借道只借了两天,阿拉善迟迟不肯发起总攻,大限将至,宋景行只好又来和沈君安扯皮。
卢宗明似乎铁了心要和沈君安沆瀣一气不借道,而宋景行和沈君安是说话都嫌多的情谊 ……与沈君安交恶简直是宋景行这一生最后悔的事!
都怪盛泊兴!!!
“沈公子。”
“是来告别的吗?” 自从决意离开鄢都远离负心汉沈君安就改头换面致力于发国难财,争取在钻石王老五的行列里更上一层登楼,现在来看他确实做到了。
“是想来谈一桩生意。” 气氛说不上太尴尬但江东王的冷淡和不欢迎还是很明显,肯定不能指望沈君安 “请” 宋景行坐下,宋景行于是自顾自的拉开了椅子。
“宋郎上次和我谈生意可不是什么好场面。” 沈君安掷了手中的烟杆从榻上下来。
当初分道扬镳是自己提的,鄢都也是自己离的,实话实说着实难受了一会儿,但赚了不少钱之后心里也就慢慢淡了,如今情敌再见面少了分外眼红,撇去阴阳怪气,再细细打量起宋景行 ……确实银鹤青松,世无其二。

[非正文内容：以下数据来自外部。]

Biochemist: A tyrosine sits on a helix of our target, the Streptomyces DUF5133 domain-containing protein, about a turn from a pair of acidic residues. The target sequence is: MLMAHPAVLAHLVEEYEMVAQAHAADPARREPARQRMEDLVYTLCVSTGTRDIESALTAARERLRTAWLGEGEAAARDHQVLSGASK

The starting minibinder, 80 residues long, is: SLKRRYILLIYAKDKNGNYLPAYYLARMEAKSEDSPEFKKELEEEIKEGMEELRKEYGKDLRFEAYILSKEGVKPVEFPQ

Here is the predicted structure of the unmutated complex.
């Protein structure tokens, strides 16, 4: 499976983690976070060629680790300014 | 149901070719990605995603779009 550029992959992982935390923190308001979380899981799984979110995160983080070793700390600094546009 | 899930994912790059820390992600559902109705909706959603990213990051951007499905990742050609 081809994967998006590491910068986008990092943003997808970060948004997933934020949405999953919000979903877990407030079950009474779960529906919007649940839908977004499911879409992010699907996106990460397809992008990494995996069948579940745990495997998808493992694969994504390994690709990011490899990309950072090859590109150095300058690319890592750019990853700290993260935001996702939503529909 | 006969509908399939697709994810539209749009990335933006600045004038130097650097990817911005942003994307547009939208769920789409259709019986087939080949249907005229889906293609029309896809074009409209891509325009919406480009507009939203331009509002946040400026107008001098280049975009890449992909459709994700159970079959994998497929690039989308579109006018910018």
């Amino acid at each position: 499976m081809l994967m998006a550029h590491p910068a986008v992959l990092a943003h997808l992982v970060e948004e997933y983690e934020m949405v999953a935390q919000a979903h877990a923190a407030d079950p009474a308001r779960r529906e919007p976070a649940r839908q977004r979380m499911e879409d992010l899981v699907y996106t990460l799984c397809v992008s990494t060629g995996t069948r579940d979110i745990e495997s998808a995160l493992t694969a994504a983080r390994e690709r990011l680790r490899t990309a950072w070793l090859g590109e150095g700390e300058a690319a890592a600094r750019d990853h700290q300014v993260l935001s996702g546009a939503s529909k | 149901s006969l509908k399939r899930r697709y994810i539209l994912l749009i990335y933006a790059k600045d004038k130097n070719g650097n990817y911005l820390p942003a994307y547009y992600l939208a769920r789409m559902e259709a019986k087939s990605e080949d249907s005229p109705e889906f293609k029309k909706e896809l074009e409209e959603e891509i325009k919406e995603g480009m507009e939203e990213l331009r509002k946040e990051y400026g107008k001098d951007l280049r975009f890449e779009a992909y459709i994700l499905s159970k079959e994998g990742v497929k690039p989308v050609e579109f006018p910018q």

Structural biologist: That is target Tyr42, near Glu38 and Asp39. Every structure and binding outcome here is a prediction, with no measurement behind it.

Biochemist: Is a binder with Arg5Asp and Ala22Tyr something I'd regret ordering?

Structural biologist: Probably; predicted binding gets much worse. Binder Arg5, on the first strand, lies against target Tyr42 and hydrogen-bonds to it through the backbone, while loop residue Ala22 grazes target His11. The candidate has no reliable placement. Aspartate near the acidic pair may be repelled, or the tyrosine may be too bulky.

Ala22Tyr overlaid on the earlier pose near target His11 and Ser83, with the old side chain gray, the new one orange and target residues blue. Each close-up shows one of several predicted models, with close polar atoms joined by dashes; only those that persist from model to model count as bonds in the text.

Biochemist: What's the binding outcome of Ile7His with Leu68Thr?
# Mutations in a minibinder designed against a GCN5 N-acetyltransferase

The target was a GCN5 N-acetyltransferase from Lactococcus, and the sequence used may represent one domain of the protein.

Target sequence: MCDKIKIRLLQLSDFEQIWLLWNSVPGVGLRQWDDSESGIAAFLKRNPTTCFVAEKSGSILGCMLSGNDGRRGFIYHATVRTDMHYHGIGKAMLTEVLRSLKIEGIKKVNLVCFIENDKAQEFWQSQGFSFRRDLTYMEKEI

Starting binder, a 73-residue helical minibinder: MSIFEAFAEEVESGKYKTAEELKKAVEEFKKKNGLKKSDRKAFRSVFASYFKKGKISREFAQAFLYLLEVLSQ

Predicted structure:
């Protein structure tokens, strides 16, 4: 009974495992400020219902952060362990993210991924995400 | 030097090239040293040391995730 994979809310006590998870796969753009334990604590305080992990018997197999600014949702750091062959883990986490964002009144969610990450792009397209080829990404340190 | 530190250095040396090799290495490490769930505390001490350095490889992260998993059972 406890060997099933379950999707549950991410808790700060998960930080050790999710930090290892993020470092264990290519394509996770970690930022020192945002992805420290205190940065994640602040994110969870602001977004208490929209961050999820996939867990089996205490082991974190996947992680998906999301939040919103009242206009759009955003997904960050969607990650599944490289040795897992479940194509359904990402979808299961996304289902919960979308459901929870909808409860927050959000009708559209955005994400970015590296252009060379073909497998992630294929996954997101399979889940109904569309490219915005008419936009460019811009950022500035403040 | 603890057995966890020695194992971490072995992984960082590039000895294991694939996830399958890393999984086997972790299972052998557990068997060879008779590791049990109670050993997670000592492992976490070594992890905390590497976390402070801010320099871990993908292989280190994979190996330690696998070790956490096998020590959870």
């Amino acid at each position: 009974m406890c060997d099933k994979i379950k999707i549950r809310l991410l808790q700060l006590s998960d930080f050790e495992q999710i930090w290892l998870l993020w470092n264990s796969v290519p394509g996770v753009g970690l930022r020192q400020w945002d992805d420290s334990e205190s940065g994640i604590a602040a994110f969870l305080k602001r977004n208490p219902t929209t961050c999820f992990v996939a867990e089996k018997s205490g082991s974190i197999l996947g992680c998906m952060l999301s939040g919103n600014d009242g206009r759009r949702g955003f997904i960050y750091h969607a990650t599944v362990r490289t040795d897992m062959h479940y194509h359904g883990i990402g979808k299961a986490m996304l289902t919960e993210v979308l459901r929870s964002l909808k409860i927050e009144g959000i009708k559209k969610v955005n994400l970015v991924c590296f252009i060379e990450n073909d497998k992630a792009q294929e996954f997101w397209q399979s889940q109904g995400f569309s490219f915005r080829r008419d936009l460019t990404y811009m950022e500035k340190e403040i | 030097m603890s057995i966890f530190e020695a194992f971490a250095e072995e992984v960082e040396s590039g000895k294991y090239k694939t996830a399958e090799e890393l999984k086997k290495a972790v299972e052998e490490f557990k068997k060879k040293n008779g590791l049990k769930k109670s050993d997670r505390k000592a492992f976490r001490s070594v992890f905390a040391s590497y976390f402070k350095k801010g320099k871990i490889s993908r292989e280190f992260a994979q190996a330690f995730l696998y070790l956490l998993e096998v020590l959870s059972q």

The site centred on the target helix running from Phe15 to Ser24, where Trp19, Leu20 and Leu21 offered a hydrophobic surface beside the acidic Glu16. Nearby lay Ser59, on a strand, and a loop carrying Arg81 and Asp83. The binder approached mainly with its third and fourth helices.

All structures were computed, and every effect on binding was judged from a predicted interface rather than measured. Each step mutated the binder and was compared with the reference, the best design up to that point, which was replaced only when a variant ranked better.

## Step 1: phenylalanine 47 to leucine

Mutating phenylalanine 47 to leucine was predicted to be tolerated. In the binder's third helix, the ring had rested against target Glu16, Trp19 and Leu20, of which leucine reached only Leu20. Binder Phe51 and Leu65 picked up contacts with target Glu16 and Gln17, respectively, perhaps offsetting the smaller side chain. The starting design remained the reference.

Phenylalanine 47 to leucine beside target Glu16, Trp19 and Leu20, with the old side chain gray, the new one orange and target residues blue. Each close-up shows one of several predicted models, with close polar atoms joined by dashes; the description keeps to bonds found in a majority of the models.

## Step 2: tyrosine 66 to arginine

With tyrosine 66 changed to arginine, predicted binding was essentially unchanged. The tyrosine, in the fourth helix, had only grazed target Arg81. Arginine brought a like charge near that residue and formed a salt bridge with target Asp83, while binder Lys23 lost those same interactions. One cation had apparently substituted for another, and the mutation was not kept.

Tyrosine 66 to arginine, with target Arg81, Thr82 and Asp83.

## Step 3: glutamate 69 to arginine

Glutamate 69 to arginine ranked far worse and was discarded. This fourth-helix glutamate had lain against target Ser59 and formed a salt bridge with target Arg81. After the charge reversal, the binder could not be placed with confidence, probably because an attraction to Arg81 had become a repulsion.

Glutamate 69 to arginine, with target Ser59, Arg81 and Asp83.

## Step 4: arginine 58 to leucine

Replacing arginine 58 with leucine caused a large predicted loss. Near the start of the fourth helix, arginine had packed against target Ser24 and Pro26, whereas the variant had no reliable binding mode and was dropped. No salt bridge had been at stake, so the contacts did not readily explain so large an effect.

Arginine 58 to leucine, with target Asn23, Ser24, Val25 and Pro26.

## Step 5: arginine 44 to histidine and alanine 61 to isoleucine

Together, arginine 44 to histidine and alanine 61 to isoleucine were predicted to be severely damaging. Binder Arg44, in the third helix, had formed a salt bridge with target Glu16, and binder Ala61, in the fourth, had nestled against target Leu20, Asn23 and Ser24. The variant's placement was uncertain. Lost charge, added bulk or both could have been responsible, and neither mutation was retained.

“所以希望这次能谈成。” 宋景行起身给沈君安倒了茶,颇有点反客为主和谄媚讨好的结合意味。
“讲讲。”
“钱权两道沈公子在钱道上已走到极致,不知道对权道有什么看法。”
“没有。”
……拒绝的好快,好彻底啊…… 宋景行在心里长长的叹了口气,“盛泊兴挡不住阿拉善,鄢都必破,异族入主不知沈公子有何后手打算。”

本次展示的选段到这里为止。